▶ **Supplied material**:
»»
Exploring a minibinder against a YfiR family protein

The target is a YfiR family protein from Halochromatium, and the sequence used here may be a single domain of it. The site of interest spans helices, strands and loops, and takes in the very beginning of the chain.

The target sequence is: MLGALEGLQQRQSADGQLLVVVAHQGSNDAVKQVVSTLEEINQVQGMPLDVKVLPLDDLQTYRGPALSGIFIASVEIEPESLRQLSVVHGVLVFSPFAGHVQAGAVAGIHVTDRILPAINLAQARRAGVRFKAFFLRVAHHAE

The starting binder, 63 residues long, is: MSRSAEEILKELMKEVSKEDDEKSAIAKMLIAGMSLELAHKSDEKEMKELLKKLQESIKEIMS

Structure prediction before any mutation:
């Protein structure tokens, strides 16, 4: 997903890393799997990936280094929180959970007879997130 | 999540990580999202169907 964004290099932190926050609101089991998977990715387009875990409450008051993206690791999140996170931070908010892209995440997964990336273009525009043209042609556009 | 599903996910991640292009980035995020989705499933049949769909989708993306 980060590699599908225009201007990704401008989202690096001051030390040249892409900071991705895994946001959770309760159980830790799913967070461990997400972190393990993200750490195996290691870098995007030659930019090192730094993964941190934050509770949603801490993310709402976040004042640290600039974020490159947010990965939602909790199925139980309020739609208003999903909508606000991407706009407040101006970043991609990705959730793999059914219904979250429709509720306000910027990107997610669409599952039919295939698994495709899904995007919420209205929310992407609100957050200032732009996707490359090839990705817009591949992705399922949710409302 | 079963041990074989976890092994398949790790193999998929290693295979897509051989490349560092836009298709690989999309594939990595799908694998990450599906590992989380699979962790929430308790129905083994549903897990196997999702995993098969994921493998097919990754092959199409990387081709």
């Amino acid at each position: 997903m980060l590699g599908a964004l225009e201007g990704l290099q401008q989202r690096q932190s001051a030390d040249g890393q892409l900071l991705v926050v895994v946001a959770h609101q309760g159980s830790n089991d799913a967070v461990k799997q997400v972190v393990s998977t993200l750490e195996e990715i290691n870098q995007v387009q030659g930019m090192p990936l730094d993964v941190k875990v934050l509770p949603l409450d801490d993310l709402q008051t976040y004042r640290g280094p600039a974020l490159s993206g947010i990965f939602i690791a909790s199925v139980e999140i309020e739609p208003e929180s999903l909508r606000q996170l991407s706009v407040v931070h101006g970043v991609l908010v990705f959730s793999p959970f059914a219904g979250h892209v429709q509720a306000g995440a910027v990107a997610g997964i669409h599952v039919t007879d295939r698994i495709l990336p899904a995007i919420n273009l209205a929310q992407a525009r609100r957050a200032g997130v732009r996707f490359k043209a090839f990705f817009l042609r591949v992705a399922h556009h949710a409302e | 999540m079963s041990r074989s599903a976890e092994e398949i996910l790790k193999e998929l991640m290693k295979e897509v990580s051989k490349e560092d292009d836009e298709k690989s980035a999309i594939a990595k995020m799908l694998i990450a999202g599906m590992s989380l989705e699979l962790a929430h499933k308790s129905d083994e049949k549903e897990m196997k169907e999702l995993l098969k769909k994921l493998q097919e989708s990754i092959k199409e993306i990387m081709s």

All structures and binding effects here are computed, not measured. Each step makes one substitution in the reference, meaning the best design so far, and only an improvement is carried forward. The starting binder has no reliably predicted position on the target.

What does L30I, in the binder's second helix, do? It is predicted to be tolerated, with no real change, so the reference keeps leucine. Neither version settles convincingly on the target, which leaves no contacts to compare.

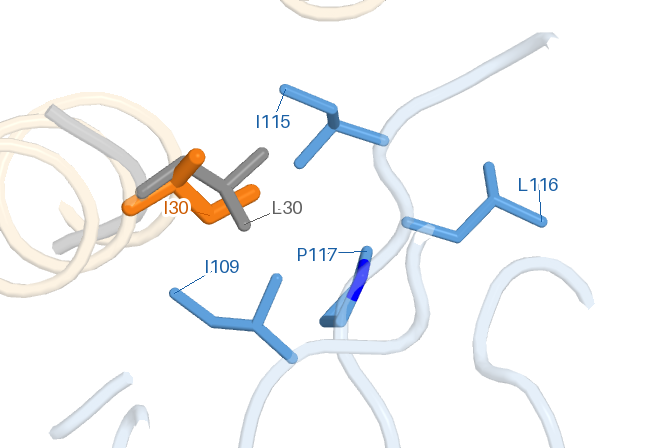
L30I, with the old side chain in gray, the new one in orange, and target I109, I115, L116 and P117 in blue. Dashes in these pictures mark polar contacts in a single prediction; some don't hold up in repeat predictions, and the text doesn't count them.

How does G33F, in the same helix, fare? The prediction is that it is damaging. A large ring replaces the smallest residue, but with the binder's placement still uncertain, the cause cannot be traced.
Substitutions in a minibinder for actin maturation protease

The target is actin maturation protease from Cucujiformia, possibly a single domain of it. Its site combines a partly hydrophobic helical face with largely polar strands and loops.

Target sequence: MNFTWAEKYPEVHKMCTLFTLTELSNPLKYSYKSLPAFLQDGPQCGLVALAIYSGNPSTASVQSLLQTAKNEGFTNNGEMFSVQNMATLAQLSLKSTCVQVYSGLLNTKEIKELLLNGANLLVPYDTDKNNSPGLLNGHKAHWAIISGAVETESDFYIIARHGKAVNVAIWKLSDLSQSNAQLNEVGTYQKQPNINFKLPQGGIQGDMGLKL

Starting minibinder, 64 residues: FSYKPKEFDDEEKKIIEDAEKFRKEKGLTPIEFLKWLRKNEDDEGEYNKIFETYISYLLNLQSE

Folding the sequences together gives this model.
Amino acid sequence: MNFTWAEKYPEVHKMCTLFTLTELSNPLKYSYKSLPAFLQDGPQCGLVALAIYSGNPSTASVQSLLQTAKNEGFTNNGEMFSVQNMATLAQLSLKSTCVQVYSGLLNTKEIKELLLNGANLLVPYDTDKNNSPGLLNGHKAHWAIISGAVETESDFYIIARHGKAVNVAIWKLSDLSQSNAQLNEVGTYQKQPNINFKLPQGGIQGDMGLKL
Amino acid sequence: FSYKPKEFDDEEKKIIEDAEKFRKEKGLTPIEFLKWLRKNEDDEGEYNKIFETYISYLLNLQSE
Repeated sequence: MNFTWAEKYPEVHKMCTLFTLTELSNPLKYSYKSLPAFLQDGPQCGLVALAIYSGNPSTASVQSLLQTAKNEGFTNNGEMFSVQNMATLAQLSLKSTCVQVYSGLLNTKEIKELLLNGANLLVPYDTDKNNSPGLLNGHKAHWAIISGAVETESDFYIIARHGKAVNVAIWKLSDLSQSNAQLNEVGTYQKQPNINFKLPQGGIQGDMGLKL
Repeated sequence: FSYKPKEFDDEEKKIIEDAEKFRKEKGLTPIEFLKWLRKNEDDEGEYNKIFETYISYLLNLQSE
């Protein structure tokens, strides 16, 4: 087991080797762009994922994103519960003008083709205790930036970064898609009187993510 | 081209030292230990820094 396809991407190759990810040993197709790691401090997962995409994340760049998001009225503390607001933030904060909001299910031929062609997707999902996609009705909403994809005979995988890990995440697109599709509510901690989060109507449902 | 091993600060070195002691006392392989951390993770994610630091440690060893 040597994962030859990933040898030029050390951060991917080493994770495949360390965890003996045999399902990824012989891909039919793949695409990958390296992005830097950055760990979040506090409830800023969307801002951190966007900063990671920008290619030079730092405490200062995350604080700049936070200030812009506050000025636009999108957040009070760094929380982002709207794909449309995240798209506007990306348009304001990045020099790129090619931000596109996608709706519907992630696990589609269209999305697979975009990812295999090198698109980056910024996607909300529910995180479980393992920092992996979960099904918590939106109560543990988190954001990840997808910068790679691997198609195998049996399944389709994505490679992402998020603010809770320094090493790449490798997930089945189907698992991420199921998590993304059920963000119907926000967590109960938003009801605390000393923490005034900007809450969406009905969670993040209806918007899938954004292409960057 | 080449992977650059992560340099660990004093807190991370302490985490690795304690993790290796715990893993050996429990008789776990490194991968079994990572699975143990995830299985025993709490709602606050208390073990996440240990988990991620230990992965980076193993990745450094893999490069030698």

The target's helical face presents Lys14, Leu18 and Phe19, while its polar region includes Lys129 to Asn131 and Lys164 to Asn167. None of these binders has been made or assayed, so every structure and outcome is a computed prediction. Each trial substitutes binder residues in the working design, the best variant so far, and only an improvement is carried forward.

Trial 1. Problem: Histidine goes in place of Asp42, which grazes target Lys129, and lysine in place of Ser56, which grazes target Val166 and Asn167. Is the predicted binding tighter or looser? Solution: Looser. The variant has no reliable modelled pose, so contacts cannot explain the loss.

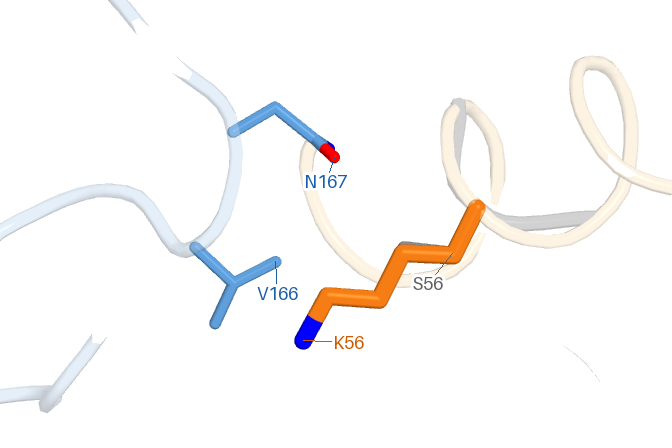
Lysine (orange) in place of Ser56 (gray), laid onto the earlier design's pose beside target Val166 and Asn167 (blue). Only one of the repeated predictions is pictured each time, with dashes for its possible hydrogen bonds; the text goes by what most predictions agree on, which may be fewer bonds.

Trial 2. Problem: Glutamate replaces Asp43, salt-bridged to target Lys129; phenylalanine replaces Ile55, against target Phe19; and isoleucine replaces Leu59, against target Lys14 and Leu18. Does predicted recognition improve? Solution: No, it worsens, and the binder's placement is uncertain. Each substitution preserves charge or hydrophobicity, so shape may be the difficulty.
««
▶ **What you need to do**: Report the lines above that contain "YfiR".

▶ **Written answer**:
Exploring a minibinder against a YfiR family protein
The target is a YfiR family protein from Halochromatium, and the sequence used here may be a single domain of it. The site of interest spans helices, strands and loops, and takes in the very beginning of the chain.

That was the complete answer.